South African retailer Edcon to file for bankruptcy protection

JOHANNESBURG (Reuters) - South African retailer Edcon will file for bankruptcy protection in the next few days, it said on Wednesday, becoming the country’s first major corporate casualty of the coronavirus pandemic.

FILE PHOTO: Shoppers walk past an Edgars store at a shopping centre in Soweto, southwest of Johannesburg, January 30, 2015. REUTERS/Siphiwe Sibeko

Edcon said it had lost 2 billion rand ($108 million) of sales since the virus reached South Africa in early March and the government responded with a nationwide lockdown that forced non-essential shops to close.

That hit, coupled with a decline in collections from debtors, meant the company, which owns department stores chain Edgars and budget clothing retailer Jet, was unable to pay suppliers and creditors in March and April, it said in a statement.

According to its website, Edcon has more that 14,000 permanent staff and around 25,000 temporary employees.

When the five-week lockdown is lifted on May 1, Edcon’s stores will be re-opened under the business rescue proceedings, a form of bankruptcy protection.

In a letter addressed to creditors, suppliers and stakeholders, seen by Reuters, Chief Executive Grant Pattison said the start of the process meant a moratorium on legal and enforcement actions against the company.

“We will be working closely with the appointed business rescue practitioners, shareholders and government to find a way to plug the financial hole,” he said in the letter.

“It is my hope that some version of the business will emerge to continue to serve customers.”

Edcon said it anticipates that sales will be depressed for some time during the phased lifting of the lockdown, which may last several months.

Just before the country went into the lockdown on March 26, Pattison warned the group might need to seek protection from creditors and would be heavily dependant on business support packages offered by government and other agencies and funders.

Edcon has been grappling with debt for several years after troubles in its credit business in 2014 coincided with an economic slowdown.
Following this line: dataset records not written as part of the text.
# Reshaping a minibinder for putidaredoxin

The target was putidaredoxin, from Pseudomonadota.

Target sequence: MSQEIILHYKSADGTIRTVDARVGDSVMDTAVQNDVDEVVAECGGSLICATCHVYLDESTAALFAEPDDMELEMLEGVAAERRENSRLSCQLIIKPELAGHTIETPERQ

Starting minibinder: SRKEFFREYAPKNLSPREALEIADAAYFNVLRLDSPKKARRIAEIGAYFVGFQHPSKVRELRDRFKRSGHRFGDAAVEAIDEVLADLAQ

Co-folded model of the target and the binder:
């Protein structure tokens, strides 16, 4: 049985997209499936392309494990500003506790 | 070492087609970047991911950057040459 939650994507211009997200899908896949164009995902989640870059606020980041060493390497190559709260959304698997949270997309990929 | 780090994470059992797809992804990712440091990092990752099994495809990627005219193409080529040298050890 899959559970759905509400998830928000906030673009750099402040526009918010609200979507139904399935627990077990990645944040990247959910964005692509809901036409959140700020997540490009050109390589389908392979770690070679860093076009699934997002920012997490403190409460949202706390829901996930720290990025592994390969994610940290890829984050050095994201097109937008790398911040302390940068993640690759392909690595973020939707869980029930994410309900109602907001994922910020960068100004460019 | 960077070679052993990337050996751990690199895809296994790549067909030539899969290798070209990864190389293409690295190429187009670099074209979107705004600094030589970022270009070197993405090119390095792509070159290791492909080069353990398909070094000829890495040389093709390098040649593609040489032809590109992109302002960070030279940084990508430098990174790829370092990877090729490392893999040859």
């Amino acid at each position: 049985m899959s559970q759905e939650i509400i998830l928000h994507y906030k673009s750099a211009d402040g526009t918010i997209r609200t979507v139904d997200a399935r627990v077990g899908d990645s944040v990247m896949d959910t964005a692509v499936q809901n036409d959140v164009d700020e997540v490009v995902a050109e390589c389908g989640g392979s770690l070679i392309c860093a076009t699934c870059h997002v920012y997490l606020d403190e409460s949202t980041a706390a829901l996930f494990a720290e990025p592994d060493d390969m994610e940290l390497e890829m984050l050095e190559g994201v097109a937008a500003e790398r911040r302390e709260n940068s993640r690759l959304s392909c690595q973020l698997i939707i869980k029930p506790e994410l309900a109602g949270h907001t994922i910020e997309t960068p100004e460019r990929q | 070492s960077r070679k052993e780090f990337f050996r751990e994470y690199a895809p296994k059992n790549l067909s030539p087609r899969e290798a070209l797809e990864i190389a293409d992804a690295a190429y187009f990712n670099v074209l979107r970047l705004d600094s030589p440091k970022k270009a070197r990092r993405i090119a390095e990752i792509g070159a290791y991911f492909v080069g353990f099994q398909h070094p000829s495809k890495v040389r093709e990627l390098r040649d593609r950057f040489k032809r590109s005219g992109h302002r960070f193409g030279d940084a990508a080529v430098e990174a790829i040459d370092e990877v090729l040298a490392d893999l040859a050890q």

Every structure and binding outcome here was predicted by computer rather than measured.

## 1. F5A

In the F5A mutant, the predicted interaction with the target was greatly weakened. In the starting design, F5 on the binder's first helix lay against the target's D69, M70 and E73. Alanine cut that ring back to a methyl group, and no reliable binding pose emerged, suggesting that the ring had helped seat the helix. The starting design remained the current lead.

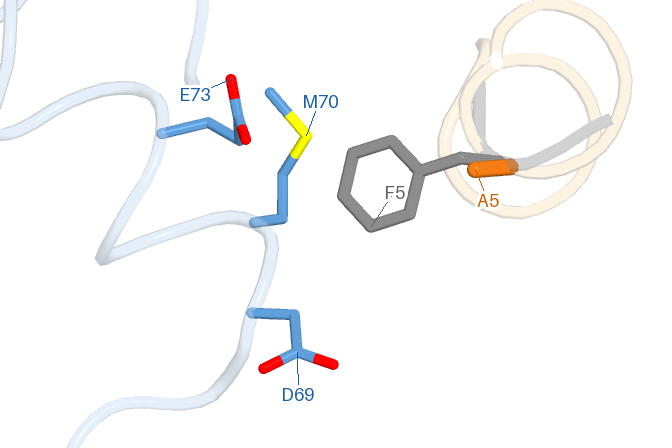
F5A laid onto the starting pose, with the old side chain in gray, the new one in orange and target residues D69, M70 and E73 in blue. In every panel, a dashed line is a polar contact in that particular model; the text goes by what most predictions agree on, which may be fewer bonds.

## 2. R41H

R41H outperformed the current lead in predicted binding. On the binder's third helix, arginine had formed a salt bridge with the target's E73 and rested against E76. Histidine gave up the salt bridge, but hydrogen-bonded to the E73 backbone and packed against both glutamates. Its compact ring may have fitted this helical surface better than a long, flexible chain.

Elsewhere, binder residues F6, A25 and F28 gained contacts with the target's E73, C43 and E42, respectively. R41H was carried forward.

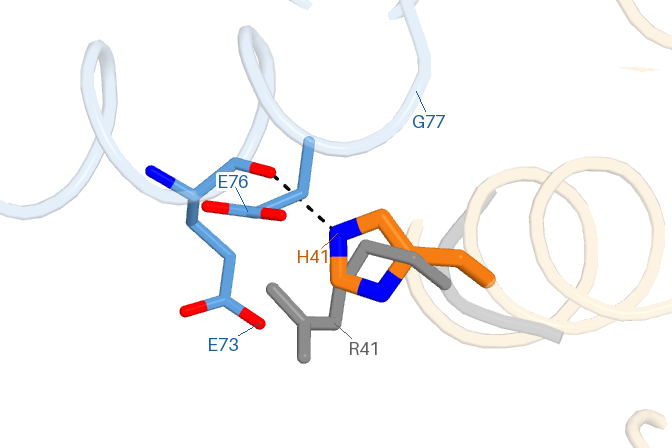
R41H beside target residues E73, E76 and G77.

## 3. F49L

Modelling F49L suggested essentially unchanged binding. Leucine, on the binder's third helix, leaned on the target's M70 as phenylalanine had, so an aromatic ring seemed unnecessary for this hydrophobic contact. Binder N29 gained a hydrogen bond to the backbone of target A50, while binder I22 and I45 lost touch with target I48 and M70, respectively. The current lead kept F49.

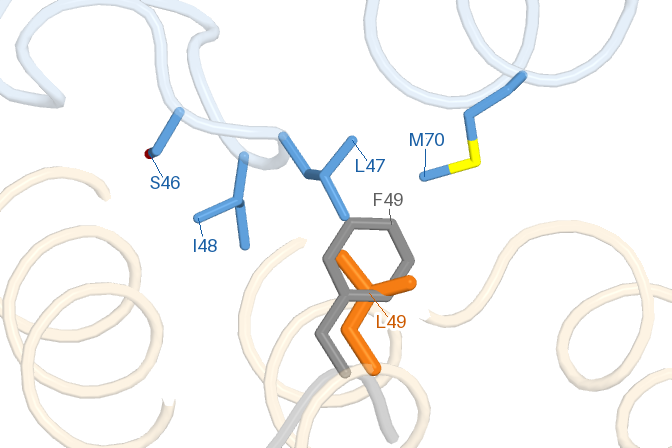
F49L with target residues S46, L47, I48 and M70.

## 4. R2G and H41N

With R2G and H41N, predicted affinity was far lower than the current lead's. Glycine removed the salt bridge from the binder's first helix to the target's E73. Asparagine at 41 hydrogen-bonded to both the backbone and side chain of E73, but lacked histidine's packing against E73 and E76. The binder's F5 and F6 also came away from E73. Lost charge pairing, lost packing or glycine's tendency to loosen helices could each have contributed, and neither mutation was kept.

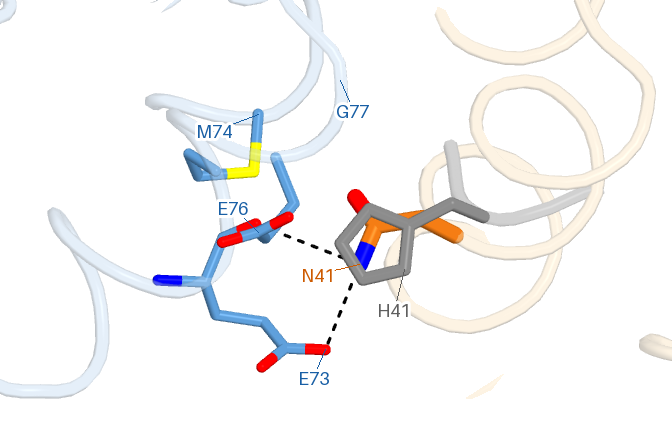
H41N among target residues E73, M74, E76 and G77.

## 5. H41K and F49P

Bain Capital, which took control of Edcon in a leveraged buyout in 2007, gave up equity control in 2016 to creditors.

Since then it has been trying to restructure by trimming its head office and stores, negotiating lower rents, and pushing its own clothing brands while cutting back on international labels.

A lifeline came in March last year when it secured 2.7 billion rand in new cash and rent deductions from shareholder the Public Investment Corporation and participating landlords.

Edcon said on Wednesday the money had been substantially used to fund losses for the financial years ending March 2019 and March 2020.